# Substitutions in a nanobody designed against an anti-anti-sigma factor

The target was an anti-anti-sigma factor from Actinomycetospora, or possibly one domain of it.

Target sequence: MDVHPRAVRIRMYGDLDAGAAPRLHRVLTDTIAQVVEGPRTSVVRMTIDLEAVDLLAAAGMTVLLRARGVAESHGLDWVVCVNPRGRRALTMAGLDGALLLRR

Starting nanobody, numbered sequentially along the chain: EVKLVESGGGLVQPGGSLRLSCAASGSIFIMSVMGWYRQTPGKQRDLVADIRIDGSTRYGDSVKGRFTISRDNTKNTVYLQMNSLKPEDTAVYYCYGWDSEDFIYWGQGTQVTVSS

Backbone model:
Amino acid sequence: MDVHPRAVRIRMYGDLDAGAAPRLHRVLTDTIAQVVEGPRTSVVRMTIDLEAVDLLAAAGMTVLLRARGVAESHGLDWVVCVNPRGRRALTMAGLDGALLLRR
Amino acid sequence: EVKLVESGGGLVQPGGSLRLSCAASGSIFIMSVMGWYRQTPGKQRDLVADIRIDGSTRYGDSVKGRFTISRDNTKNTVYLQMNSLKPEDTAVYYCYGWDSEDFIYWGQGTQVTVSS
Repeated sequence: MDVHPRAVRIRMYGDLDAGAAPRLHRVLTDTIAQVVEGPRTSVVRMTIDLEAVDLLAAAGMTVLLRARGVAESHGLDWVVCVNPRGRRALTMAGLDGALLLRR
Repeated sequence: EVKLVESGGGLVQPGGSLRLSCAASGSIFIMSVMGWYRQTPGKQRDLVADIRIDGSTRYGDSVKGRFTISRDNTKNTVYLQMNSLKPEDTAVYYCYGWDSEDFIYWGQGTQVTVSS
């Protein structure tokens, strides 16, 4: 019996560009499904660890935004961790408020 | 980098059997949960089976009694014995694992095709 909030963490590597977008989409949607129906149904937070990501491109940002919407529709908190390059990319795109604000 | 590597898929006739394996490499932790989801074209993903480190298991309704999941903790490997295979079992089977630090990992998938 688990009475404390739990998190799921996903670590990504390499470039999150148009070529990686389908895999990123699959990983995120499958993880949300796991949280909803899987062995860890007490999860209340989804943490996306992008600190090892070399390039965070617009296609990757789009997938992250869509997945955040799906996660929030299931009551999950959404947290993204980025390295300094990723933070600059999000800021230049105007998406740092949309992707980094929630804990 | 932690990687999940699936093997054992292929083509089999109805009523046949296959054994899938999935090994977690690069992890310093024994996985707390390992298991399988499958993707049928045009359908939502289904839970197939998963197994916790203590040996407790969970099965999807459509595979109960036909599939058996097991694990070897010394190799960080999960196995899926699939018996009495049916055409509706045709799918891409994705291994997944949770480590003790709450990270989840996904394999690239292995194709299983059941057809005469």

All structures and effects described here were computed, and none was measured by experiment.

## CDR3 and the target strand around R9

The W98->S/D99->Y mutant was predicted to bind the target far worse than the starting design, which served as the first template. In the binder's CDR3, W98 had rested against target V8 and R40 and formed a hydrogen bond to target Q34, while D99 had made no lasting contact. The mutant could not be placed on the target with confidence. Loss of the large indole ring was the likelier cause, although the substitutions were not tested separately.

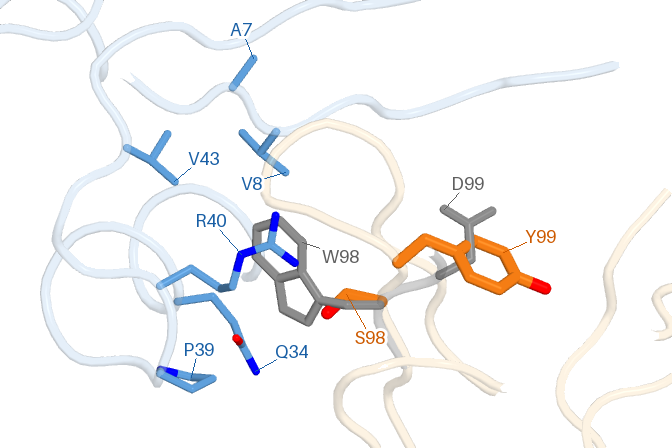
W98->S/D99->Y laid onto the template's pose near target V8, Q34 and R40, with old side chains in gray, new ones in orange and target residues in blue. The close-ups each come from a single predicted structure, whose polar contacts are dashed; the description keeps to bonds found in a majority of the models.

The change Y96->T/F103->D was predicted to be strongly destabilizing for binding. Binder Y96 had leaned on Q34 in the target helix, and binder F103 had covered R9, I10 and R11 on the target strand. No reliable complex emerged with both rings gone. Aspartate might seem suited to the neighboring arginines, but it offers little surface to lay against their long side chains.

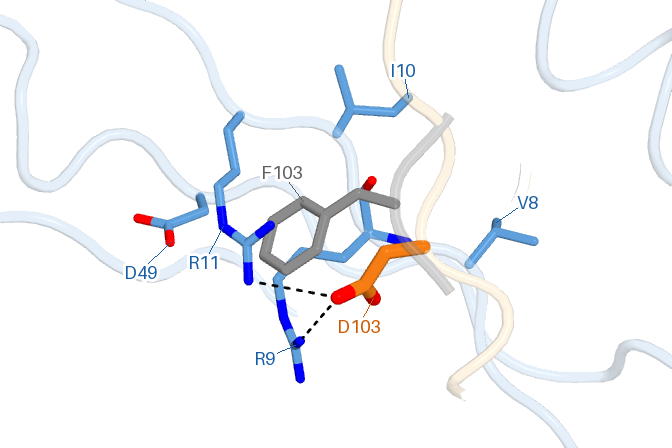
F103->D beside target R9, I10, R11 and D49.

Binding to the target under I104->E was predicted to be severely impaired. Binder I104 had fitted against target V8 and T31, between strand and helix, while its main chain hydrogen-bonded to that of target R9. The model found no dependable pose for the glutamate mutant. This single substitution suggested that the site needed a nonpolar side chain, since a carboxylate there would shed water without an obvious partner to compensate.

■ ■ ■

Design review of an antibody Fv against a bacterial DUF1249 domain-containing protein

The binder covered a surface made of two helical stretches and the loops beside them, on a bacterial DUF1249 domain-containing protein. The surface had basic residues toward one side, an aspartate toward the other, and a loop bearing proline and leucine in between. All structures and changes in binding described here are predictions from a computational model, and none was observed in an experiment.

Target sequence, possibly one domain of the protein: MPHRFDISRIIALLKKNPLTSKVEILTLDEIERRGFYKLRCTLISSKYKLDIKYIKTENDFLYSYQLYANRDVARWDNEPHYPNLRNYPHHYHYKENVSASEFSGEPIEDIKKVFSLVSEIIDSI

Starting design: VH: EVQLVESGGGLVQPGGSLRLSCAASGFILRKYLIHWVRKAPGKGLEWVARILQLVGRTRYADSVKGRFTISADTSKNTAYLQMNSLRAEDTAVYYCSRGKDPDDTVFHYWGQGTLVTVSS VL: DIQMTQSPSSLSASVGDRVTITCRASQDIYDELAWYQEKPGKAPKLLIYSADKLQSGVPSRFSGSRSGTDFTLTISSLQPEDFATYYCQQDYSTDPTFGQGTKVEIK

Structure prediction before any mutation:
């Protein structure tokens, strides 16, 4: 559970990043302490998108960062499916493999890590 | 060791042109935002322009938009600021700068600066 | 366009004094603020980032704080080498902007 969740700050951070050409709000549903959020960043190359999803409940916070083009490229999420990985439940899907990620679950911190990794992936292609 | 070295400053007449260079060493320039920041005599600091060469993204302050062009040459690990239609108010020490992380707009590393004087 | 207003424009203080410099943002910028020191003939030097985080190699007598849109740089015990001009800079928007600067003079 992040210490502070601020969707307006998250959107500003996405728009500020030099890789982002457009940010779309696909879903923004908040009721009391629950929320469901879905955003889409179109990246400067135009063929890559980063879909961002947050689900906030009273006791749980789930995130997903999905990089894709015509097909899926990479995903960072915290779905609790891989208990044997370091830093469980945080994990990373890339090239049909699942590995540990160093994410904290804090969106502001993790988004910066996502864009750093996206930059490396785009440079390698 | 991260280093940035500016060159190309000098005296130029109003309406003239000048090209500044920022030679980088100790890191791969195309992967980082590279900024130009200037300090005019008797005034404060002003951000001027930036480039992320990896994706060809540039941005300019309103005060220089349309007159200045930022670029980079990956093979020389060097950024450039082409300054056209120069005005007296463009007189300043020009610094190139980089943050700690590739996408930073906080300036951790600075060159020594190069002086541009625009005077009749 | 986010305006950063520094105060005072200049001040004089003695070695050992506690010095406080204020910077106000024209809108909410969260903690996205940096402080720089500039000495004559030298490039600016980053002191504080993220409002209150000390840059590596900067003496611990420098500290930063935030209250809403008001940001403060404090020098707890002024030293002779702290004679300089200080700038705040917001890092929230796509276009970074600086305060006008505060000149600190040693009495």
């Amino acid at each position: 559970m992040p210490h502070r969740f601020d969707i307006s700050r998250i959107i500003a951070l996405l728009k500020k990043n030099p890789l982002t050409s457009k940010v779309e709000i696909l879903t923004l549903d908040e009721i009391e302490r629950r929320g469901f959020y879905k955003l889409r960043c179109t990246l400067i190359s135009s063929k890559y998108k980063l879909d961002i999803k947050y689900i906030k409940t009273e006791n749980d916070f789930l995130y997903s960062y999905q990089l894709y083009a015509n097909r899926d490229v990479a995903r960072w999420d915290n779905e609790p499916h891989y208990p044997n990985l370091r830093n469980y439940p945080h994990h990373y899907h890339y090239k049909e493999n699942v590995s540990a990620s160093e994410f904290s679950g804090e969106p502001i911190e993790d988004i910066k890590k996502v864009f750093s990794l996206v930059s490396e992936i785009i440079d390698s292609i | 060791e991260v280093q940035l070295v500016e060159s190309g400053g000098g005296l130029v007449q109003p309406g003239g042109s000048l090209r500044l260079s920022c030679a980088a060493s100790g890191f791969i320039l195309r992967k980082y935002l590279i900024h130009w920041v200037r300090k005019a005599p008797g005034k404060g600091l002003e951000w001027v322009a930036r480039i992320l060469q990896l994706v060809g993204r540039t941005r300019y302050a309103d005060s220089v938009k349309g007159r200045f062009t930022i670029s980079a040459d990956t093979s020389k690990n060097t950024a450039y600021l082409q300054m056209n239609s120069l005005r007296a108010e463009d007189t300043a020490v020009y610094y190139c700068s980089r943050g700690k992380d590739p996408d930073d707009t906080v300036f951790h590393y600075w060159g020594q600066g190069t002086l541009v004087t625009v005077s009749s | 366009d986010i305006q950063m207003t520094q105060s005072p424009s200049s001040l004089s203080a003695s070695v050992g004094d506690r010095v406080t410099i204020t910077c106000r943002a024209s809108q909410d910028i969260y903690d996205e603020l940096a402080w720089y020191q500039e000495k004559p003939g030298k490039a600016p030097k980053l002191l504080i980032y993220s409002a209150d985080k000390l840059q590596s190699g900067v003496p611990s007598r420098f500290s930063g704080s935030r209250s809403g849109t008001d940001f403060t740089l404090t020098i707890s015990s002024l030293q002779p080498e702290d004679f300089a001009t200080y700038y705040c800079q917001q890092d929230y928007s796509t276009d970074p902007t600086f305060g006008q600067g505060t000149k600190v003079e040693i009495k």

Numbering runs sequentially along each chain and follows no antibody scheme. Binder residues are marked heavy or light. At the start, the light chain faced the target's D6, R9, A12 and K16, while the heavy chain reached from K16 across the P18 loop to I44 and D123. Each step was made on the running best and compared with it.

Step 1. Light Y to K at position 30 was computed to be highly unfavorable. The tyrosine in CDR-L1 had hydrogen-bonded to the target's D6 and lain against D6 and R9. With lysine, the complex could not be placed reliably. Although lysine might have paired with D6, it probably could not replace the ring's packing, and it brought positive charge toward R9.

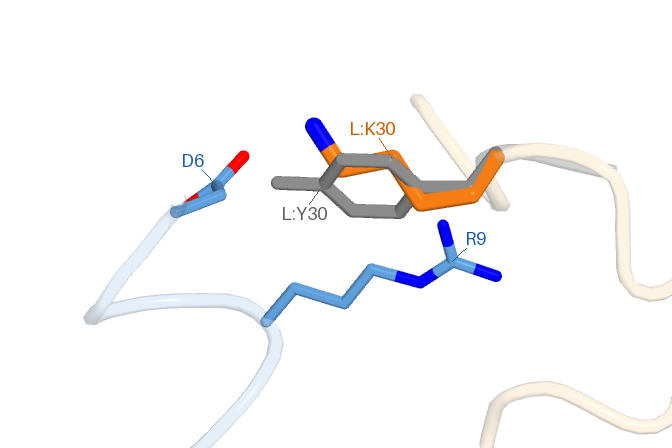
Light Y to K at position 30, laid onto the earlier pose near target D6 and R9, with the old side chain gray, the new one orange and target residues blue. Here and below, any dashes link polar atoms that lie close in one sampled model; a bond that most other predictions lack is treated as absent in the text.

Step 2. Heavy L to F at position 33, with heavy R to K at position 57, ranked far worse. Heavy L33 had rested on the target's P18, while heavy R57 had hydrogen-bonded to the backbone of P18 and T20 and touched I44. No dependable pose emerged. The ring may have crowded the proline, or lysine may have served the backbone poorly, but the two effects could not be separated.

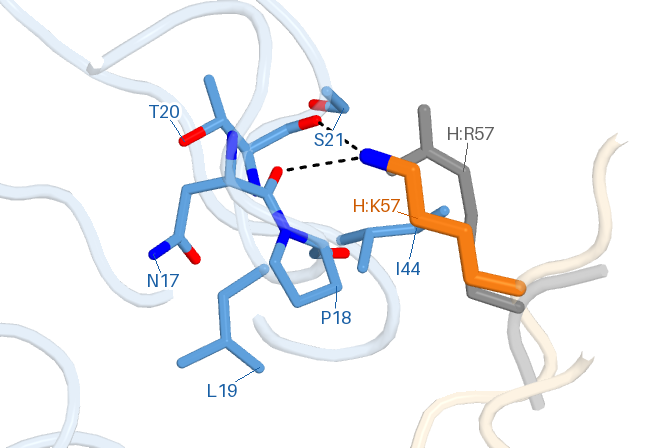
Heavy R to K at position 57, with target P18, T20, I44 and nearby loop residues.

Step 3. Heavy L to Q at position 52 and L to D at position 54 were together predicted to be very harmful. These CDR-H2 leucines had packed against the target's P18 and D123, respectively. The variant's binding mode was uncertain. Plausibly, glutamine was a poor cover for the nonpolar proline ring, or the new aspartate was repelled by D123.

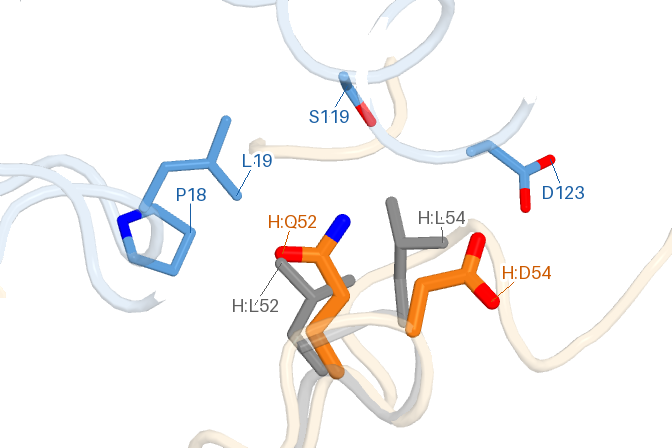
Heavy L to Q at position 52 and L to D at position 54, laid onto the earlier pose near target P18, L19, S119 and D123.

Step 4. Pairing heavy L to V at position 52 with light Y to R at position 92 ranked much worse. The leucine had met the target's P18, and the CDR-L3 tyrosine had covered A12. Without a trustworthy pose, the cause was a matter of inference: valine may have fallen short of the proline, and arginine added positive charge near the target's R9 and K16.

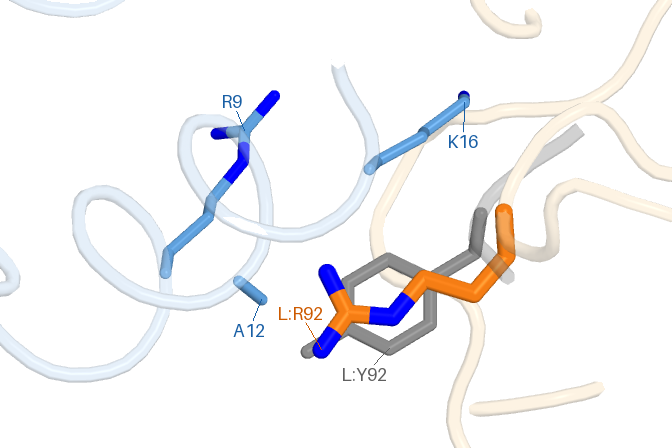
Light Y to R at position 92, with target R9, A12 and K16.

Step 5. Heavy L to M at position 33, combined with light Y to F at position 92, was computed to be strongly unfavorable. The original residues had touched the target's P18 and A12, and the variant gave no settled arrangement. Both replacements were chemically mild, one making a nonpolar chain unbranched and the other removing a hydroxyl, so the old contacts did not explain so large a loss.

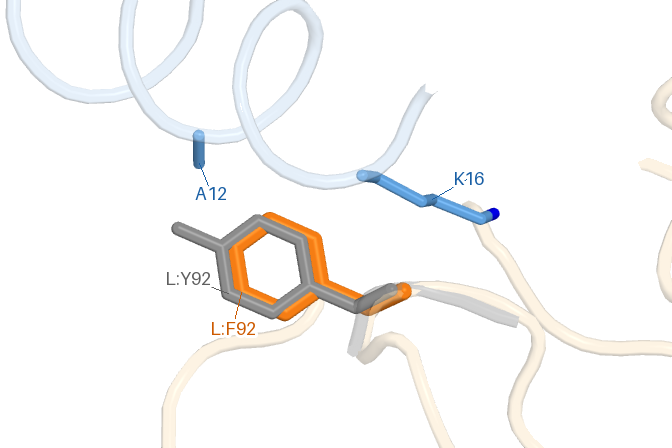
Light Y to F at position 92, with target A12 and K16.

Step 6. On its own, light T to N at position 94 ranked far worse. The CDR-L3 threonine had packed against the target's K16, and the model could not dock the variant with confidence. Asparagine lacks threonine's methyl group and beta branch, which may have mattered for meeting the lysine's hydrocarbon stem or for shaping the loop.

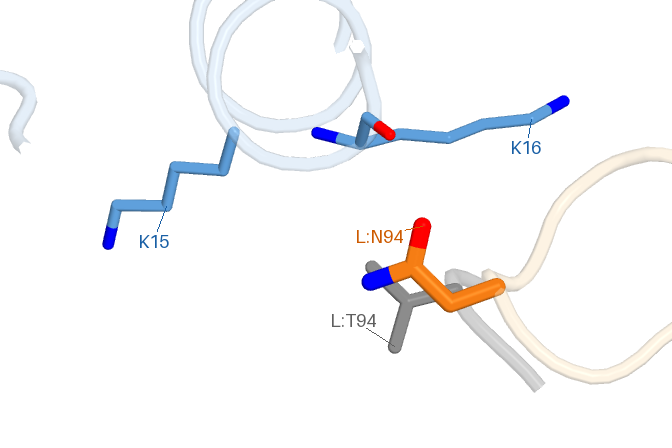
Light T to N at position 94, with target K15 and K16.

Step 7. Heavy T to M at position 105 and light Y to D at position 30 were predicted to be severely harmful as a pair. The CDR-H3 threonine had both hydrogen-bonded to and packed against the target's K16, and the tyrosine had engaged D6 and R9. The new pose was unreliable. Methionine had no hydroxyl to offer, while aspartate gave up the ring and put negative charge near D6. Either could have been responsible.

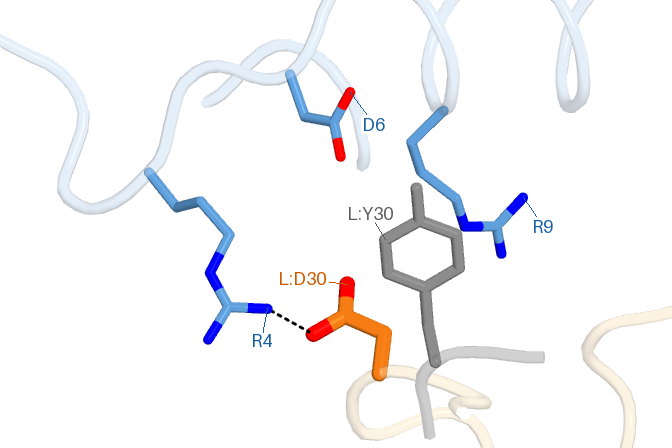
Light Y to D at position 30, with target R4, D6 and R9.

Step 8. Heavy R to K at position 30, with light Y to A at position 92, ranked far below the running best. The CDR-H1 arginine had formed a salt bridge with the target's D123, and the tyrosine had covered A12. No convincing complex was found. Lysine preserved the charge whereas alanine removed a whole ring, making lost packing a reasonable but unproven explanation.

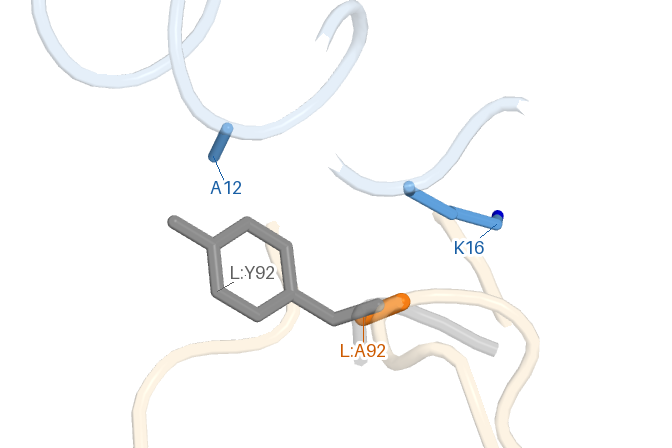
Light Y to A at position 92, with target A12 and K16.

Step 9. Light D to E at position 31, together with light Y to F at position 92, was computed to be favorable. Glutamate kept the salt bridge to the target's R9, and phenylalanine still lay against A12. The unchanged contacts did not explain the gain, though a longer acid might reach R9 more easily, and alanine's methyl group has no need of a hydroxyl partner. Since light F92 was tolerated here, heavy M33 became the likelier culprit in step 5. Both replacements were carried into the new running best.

■ ■ ■

- Task objective:
Within the listing above, count the lines that contain the string "MDVHPRAVRIRMYGDLDAGAAPRLHRVLTDTIAQVVEGPRTSVVRMTIDLEAVDLLAAAGMTVLLRARGVAESHGLDWVVCVNPRGRRALTMAGLDGALLLRR". Give only the number.

- Response to the exercise:
3